I often need to stop it and ask it to focus on a certain area of the code, or give it some examples of what I want to happen, some basic structure, or tell it observations that I think are relevant. Claude Code
often makes very complicated fixes or designs, not considering generalization and simplification of logic. There are a lot of copy/paste patterns, and they fit what a pattern-matching machine would do, I suppose. For example, it kept looping through lines in the vim buffer over and over for each feature it added, where some planning can use a single loop while keeping track of the running state. I ended up describing that it should use one loop to extract chat exchanges in the file, and each exchange has a bunch of lines of questions and answers, one line of reasoning, and one line of summary.
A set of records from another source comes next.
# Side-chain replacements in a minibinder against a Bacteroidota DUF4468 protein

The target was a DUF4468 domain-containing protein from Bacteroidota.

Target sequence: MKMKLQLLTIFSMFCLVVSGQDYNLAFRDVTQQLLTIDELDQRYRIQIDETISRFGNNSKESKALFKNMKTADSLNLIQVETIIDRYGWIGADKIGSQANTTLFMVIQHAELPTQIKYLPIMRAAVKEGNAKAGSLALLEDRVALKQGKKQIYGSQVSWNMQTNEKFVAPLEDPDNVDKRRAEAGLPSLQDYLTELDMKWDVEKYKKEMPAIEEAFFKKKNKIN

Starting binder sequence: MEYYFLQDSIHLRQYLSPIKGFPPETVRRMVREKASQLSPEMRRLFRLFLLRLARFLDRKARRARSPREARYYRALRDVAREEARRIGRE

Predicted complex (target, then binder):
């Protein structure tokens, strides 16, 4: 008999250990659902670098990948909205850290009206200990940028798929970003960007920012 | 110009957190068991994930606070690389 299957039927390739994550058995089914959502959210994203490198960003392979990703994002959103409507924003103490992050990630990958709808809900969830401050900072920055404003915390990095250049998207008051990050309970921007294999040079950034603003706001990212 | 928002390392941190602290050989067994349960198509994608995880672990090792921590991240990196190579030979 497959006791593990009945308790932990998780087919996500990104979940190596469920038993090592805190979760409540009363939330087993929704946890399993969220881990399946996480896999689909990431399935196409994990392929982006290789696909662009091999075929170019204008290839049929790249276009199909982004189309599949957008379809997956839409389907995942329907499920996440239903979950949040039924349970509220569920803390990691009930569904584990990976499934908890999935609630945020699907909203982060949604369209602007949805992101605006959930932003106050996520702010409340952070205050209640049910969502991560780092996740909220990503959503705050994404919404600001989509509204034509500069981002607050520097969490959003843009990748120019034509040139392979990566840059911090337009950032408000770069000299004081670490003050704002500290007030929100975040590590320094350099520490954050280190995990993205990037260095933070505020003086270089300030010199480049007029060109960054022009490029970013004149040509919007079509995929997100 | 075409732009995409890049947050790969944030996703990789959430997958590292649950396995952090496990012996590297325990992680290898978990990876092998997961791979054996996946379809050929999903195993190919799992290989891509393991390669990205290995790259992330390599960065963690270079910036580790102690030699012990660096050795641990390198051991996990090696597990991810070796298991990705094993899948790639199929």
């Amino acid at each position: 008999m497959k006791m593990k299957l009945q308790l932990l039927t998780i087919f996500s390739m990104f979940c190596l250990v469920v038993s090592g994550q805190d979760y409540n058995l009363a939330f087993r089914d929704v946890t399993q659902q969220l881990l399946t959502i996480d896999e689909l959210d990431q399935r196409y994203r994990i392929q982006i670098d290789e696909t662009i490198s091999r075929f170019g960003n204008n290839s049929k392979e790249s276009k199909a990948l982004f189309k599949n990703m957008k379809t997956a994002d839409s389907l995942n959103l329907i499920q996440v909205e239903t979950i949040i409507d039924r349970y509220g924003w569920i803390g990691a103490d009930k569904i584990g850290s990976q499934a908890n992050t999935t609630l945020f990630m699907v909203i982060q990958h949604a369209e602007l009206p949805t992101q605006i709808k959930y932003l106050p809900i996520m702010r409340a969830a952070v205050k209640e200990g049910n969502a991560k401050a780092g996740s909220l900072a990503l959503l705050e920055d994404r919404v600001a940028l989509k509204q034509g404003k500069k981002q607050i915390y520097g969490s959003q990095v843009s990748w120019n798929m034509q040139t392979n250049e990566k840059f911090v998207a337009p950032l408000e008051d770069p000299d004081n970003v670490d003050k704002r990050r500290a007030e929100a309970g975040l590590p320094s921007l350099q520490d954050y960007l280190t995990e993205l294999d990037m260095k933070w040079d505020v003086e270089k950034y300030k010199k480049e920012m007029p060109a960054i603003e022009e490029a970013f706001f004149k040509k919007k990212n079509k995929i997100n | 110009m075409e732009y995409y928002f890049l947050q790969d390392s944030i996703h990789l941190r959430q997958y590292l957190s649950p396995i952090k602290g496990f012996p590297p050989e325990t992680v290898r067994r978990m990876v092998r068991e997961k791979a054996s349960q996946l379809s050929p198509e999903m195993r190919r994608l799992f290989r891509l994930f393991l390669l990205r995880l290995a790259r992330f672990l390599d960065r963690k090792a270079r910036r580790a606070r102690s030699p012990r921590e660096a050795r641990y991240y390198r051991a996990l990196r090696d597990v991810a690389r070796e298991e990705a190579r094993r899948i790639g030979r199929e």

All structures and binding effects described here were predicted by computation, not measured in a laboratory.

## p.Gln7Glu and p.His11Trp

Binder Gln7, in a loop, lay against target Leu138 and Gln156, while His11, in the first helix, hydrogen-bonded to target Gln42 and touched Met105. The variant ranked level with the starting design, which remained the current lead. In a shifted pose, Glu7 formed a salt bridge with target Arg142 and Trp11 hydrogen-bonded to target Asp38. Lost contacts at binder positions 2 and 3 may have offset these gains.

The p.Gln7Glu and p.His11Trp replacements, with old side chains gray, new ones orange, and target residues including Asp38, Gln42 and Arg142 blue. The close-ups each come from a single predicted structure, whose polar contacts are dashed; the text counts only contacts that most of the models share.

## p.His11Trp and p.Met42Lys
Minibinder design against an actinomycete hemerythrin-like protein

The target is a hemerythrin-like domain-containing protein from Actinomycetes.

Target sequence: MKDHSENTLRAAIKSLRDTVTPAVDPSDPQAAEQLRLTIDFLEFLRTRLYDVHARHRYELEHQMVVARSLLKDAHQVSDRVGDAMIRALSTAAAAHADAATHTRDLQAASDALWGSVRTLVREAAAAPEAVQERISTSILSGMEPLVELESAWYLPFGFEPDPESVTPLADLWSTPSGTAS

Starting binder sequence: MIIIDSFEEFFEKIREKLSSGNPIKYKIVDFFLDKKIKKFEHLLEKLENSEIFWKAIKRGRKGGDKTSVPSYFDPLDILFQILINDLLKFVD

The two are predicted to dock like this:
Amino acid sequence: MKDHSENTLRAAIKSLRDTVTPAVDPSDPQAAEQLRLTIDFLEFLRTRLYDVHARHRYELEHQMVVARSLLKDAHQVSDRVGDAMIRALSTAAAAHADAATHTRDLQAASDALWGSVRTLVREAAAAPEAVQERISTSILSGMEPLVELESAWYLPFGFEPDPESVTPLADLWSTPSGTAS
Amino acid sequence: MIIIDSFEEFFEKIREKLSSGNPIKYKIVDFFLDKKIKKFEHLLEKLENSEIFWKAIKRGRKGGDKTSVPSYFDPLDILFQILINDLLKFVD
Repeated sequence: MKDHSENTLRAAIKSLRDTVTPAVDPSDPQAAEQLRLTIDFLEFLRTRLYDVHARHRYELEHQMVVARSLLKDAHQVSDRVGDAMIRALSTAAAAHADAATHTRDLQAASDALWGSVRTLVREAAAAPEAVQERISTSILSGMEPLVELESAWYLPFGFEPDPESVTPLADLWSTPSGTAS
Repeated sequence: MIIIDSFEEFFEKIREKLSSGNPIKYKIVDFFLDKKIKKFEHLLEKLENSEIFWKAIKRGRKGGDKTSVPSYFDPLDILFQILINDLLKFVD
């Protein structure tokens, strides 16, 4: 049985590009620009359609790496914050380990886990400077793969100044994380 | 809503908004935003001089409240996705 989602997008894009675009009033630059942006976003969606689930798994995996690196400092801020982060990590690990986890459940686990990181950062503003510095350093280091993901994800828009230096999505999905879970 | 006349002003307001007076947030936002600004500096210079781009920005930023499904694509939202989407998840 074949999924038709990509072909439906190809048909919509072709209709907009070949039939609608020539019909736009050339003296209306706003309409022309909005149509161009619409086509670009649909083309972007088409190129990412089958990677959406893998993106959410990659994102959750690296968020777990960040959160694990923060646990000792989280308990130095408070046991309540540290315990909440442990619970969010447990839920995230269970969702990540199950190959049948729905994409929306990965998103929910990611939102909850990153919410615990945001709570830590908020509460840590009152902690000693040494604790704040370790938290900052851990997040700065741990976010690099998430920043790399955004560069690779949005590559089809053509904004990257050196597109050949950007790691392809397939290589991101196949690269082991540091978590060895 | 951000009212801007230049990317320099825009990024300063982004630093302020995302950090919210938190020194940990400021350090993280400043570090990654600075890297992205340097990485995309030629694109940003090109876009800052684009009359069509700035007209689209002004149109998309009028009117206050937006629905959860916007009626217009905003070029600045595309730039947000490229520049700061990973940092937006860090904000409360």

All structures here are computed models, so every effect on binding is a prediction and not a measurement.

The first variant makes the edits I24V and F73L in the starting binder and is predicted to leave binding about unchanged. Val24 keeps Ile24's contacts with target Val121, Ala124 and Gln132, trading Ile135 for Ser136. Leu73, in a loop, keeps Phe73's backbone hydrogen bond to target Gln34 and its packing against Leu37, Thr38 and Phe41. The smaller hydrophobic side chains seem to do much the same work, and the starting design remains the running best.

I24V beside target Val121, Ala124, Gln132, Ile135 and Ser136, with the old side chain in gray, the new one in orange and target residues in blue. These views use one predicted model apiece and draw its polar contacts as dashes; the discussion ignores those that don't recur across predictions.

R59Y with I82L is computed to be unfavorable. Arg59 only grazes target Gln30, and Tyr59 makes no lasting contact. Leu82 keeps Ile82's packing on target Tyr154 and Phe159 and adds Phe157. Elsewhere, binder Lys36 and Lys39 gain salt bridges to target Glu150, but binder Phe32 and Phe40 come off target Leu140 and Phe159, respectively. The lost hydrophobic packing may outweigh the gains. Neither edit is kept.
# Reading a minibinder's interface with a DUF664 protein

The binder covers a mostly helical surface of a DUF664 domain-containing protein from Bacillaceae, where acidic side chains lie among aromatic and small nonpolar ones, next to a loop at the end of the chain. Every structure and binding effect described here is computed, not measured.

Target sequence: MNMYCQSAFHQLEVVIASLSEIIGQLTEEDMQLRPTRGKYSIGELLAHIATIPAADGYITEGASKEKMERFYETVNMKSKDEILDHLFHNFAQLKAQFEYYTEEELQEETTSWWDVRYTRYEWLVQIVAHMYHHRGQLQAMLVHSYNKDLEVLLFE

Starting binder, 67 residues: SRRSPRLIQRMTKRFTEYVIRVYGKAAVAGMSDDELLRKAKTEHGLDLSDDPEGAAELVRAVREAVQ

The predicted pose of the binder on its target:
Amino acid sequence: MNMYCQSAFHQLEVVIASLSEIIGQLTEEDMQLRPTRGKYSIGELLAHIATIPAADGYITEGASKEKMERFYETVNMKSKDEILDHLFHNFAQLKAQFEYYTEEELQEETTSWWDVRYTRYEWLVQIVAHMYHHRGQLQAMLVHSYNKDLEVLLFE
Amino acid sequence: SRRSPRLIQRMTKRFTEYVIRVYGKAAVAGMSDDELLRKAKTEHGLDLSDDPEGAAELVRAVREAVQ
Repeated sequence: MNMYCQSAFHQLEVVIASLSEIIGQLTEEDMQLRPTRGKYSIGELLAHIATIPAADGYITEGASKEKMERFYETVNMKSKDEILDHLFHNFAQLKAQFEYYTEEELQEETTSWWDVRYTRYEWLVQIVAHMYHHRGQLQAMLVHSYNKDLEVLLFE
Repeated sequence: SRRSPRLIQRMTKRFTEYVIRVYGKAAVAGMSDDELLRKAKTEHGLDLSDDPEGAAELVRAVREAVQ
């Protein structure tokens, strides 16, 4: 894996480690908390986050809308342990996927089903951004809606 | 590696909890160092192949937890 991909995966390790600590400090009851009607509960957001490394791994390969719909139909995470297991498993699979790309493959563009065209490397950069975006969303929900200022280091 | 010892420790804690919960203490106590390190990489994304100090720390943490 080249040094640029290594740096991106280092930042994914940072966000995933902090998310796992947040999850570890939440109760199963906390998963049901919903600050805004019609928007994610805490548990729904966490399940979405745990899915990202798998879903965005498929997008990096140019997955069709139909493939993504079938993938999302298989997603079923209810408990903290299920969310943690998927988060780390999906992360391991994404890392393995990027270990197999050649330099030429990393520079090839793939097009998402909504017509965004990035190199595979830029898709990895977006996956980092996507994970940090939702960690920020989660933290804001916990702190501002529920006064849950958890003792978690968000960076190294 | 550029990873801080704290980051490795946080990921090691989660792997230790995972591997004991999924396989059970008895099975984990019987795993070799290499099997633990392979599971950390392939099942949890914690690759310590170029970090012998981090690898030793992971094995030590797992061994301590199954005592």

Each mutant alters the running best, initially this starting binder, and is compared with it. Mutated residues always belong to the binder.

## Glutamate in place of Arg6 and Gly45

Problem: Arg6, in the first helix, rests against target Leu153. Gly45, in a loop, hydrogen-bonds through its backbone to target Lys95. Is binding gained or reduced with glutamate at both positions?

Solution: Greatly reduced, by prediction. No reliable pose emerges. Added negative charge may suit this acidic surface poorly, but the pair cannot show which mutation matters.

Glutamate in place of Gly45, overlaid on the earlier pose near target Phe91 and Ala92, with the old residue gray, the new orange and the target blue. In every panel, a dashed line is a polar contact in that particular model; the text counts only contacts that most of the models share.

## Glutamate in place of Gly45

For another example, it would happily copy and paste code to read from a file and format in a couple of places, when all those places share the same logic, I needed to ask it to use the other implementation, instead of copying/pasting the same thing to another location.
What’s impressive though is that once so prompted, Claude Code
always happily churns out good code for implementation. This surely feels like a gap to improve upon, but also doesn’t seem too complicated to address.
There were cases where I got antsy and interrupted it, thinking, dam, I can write that in 1 minute, just those three lines in those two places. Well, I’ll admit I often overestimated my fluency in the language and environment! I usually found myself bogged down in “mundane details”. Right, Mundane details are exactly what Claude is great for! Do remember I’m a very rusty programmer, who hasn’t coded in Neovim or Lua before. I do think a competent programmer can beat Claude Code
to make small changes across a bunch of places faster.
Is That Just Pattern Recognition?
I think that’s likely the case. It can be viewed as a natural progression of IDEs (I know, I belittled IDE at the beginning of this post). From the show properties of an object
and select, to auto-complete a function based on description, then to writing features, is essentially auto-completion across a bunch of files, at the proper location. It feels like the natural progression of increasingly sophisticated statistical models. And there’s nothing wrong with having a very capable pattern matcher on your side, you know!
With this experience, I also hypothesized that it’s easier for LLMs to write features than to fix bugs. I theorized that, for one, there are plenty of training examples for feature development, just use all public GitHub repos. Bug fixes seem more subtle, as you need to trace through a call chain, which is often not localized in one portion of a file. The bigger issue might be that there is much less training data for debugging things, as those tend to be locked in the developers’ minds. No one’s going to document their debugging glory, right 💡?!
As you can see, this project is haphazardly conceived and coded. I can envision a more well-prepared code base for Claude Code
to be much more effective.
Ending Thoughts
- AI coding is here, like it or not. Organizations need to adapt.
- It’s just big fancy pattern recognition. Properly used, it can make your workflow much faster.
- I can also see many improper usages. If you are not careful, you will end up with an inconsistent bloated code base that doesn’t work in many edge cases, that no one understands.
- Maybe what humans can do is ground LLMs in reality.
- Setting up the right and fast testing infrastructure.
- Invest in better architecture to guide LLMs to make changes accordingly, with well-designed architectural patterns.
- Invest in consistent coding practices to make LLMs’ pattern matcher work even better.